Светлый фон

1 апреля 1940 года немецкие власти потребовали, чтобы еврейская община огородила часть Варшавы, где жили евреи. Община должна была предоставить рабочую силу и оплатить расходы на строительство. Власти объясняли, что приказ был издан «из санитарных соображений», чтобы ограничить контакты с территорией, «грозящей инфекцией», а также чтобы защитить ее жителей от происшествий. Строители начали возводить стены в нескольких местах. Подтверждались давно ходившие слухи о создании гетто.

После капитуляции Варшавы мы не вернулись в разрушенный дом на Окульнике. В октябре 1939 года моя семья переехала в здание уже не работавшего издательства Мортковича – каменный дом «Под знаком поэтов» на рынке Старого Мяста, 12. Это позволило нам укрыться в чужой среде, исчезнуть из поля зрения. Связь между Корчаком, моей бабушкой и мамой стала еще теснее. Он часто заходил к ним, ища передышки от тревог. Теперь общая опасность объединила его с семьей друга сильнее, чем когда-либо.

Там, на рынке Старого Мяста, бабушка и мама из уличных громкоговорителей услышали приказ носить повязки со звездой Давида. Дети до двенадцати были освобождены от этой обязанности. Мне только что исполнилось пять, поэтому я не придавала этому особого значения. А они надели повязки. Не хотели рисковать. Невыполнение приказа могло закончиться несчастьем.
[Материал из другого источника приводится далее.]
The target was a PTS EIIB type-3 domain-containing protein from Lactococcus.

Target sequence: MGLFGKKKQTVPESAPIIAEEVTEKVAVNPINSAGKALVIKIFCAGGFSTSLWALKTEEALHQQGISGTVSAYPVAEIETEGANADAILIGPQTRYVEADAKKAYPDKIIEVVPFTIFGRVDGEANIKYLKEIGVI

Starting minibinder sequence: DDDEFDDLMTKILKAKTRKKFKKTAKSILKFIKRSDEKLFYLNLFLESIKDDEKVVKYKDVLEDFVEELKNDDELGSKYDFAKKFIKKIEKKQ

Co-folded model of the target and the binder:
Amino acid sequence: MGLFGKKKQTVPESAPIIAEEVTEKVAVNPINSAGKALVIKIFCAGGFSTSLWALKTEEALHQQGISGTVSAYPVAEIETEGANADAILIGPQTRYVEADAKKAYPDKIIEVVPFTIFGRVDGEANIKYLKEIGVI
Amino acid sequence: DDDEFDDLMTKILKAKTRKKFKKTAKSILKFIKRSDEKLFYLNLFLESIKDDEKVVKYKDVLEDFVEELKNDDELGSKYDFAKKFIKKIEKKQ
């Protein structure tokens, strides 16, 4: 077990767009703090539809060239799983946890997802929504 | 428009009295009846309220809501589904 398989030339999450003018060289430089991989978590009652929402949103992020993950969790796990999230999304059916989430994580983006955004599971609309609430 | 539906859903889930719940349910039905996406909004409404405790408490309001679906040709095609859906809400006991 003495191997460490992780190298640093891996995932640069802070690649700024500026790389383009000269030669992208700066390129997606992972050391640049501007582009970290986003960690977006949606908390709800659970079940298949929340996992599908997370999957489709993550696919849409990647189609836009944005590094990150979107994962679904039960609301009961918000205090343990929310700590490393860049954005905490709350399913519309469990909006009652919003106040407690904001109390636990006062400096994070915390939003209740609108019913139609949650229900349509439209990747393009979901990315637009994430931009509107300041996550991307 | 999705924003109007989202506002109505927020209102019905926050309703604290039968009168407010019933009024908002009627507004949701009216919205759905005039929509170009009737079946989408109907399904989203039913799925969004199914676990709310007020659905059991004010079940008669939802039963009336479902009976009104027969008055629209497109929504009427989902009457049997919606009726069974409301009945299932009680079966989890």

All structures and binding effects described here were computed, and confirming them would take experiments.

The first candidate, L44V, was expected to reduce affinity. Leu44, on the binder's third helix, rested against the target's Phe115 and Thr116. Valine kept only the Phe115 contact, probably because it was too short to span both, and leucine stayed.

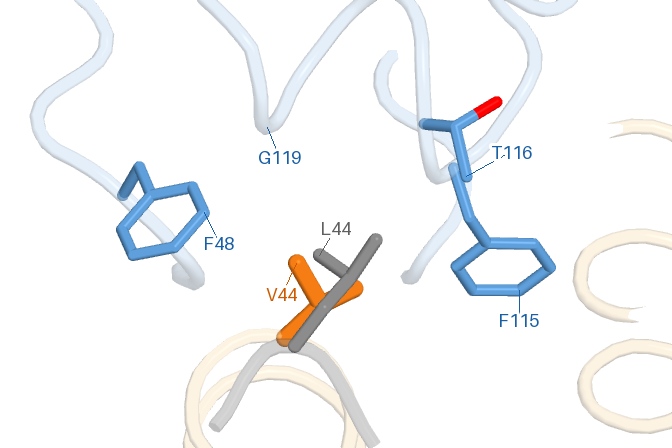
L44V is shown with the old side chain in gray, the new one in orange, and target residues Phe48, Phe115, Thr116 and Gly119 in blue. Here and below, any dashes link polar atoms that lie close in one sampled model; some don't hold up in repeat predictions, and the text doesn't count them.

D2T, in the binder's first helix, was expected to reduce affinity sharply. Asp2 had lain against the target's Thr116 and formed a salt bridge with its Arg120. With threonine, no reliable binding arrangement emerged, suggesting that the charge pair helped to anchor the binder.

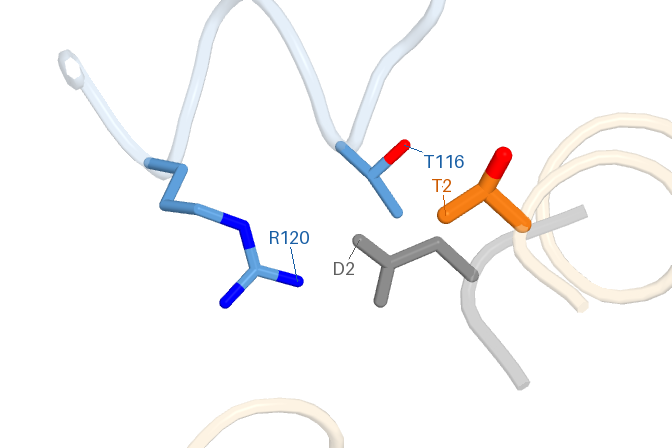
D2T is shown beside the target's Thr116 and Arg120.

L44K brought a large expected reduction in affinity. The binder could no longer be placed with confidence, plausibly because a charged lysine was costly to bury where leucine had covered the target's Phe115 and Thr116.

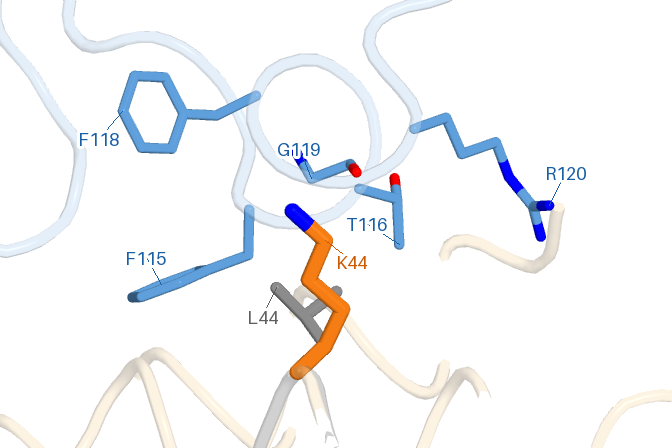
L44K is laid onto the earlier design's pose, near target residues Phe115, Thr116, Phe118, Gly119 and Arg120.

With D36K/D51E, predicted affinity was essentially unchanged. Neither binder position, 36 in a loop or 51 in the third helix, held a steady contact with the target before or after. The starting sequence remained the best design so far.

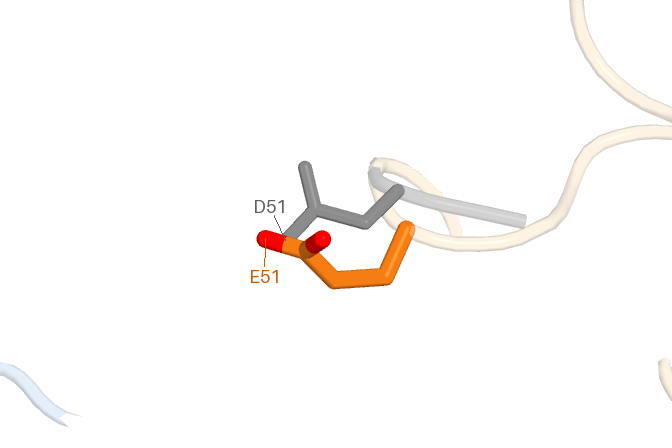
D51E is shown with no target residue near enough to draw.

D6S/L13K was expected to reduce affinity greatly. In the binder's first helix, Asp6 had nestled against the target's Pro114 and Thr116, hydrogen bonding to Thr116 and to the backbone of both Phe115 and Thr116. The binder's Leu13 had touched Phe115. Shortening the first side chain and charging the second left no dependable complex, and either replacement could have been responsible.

Корчак приказу не подчинялся. Он ходил в офицерском мундире, без повязки, несмотря на опасность. Так же беспечно относился он и к комендантскому часу, который полиция соблюдала строго, без колебаний стреляя в опоздавших прохожих. Ночью, возвращаясь со Средместья от знакомых в детский дом, расположенный на далекой окраине, Корчак шел через всю Варшаву, игнорируя полицейские патрули, притворяясь пьяным. Глава созданного немцами Еврейского совета Адам Черняков записывал: «Корчак рассказывает, что вечером, возвращаясь, поет: “Вот раз девчонка дяде говорит”. В лавочке, стоя в очереди за крупой, обращается к продавщице: “Как вы мне напоминаете мою старшую внучку”. В результате продавщица краснеет, быстро дает ему пачку и старательно заворачивает ее в бумагу. В другой раз он просит машиниста остановить трамвай, “был бы я юной девушкой, обнял бы вас, если согласитесь притормозить, – я хочу выскочить на углу”. “Не надо меня целовать”, – буркнул машинист и крутанул рукоятку, выполняя его желание»{375}.

В мае 1940 года в Варшаве бушевали уличные облавы. Арестовывали молодых и старых, рабочих, людей интеллигентного облика, стреляли в убегающих, ранили и убивали. Действиям немцев трудно было найти какое-либо объяснение, кроме одного – приказ терроризировать жителей. Усиливался голод. Достать молоко, масло было невозможно. По карточкам выдавали скудные пайки сахара и печенья. Недельный паек хлеба для евреев снизился до килограмма. Немцы одерживали победы в Бельгии и Голландии. Росло ощущение катастрофы. Именно тогда маленький гонец из Дома сирот принес моим бабушке и матери огромный букет лиловой сирени от Корчака, с запиской: «Нужно помнить о розах, когда горят леса».